Source records:
------

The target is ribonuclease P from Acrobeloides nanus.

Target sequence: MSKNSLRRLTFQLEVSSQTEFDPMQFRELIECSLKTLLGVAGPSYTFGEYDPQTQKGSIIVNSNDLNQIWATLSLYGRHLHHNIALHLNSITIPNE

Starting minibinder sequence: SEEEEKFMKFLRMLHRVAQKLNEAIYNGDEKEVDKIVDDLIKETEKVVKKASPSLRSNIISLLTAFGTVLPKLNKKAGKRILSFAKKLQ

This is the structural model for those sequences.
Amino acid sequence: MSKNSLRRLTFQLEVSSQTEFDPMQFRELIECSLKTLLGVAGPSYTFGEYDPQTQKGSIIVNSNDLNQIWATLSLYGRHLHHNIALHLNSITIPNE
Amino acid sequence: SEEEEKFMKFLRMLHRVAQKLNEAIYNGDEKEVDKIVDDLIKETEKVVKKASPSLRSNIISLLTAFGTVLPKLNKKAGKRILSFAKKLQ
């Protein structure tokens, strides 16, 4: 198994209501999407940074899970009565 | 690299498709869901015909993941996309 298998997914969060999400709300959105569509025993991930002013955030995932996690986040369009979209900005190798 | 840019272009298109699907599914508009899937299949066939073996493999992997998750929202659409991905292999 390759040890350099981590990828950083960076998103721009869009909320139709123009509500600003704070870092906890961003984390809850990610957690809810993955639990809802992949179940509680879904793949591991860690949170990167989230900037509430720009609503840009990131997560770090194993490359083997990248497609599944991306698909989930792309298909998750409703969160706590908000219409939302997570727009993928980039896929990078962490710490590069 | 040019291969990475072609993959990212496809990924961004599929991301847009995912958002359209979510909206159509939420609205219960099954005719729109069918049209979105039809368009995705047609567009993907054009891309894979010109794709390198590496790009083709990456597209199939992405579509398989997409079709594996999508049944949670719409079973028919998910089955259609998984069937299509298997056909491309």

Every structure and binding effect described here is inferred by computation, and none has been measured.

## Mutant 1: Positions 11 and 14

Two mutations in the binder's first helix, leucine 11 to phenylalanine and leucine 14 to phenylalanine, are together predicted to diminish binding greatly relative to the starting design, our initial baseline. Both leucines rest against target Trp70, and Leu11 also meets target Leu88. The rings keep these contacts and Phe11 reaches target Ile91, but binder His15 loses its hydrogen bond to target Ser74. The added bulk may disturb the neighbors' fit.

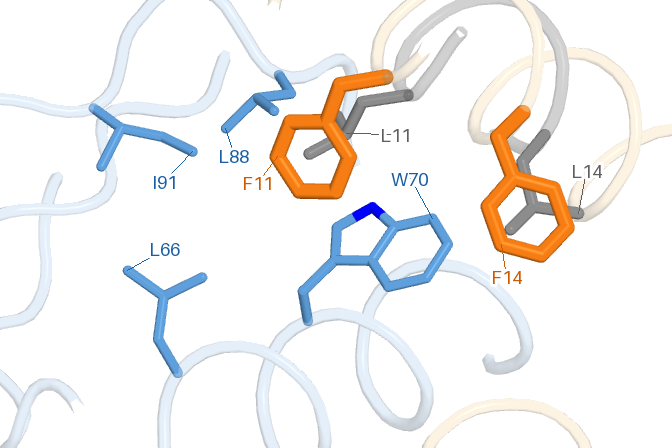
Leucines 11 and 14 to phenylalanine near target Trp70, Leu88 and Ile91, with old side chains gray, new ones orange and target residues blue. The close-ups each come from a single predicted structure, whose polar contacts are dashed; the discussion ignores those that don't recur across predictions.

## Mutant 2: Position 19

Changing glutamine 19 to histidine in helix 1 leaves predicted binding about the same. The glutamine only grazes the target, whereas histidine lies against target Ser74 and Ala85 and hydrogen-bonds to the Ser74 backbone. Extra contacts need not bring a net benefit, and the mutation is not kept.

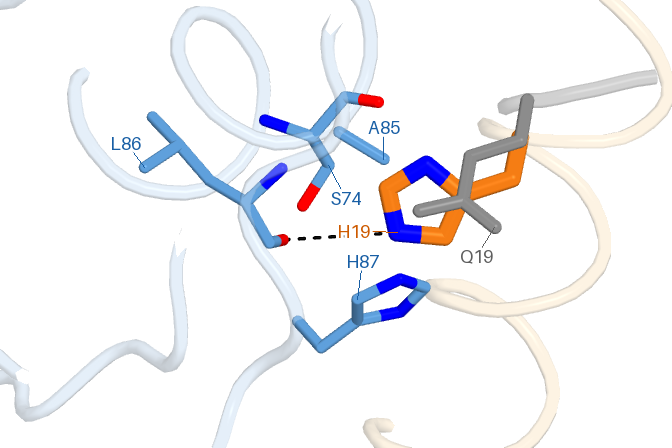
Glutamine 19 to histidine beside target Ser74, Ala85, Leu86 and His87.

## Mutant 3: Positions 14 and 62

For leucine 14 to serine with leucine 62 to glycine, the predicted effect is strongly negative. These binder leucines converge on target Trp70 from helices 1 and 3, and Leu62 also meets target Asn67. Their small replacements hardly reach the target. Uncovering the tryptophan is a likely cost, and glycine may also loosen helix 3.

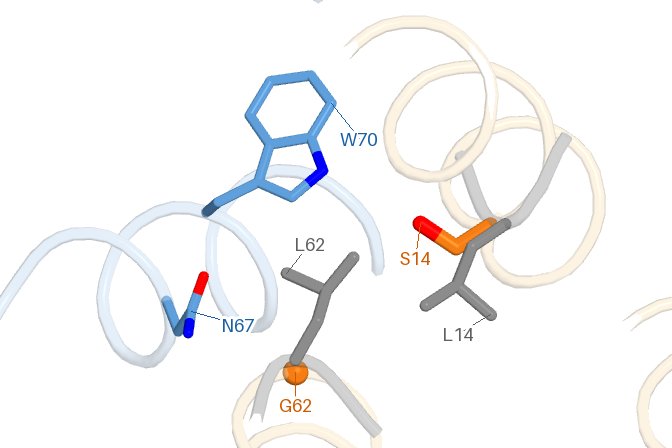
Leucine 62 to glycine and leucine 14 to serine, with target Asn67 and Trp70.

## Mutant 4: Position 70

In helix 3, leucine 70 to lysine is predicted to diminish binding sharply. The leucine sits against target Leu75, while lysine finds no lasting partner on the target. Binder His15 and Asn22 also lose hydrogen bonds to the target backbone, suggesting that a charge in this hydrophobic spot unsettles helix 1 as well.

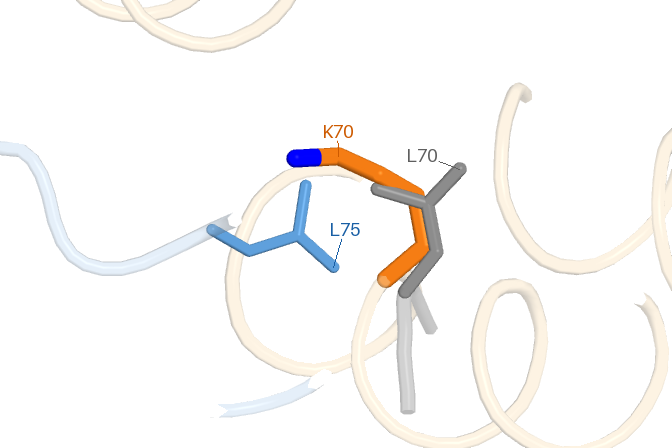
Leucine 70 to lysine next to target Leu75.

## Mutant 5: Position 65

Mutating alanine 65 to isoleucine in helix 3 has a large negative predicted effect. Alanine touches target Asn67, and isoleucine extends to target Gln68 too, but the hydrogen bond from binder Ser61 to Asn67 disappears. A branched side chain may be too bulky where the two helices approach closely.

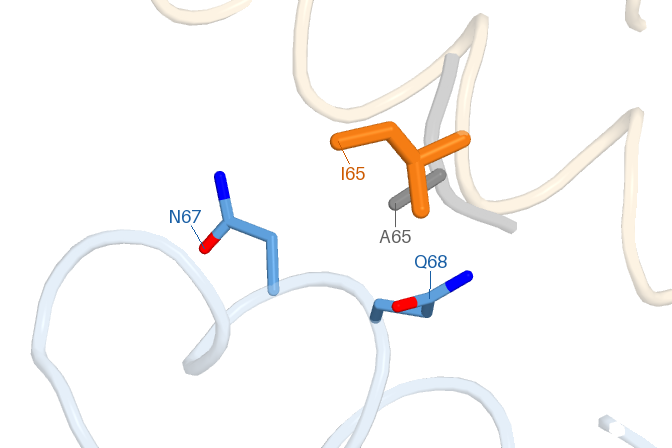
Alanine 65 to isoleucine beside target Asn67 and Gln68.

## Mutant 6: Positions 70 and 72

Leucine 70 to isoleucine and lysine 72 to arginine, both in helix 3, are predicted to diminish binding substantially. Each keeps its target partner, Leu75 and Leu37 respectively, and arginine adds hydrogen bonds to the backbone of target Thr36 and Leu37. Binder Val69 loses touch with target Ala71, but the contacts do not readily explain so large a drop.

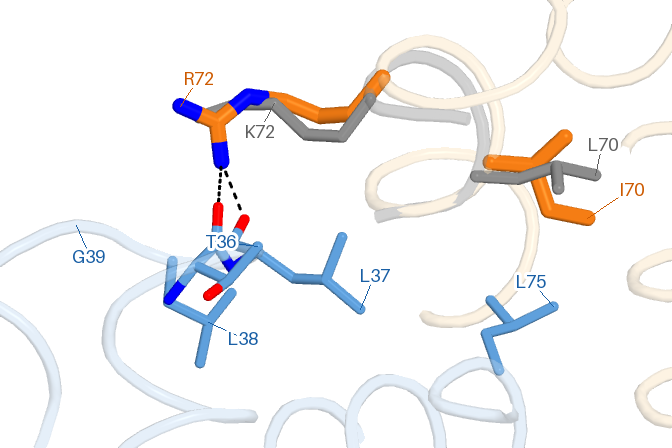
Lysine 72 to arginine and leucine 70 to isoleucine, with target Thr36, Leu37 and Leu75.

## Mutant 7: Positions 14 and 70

------

■ What the exercise asks:
The answer is every line in the data where the word "beside" appears.

■ Answer to the problem:
Glutamine 19 to histidine beside target Ser74, Ala85, Leu86 and His87.
Alanine 65 to isoleucine beside target Asn67 and Gln68.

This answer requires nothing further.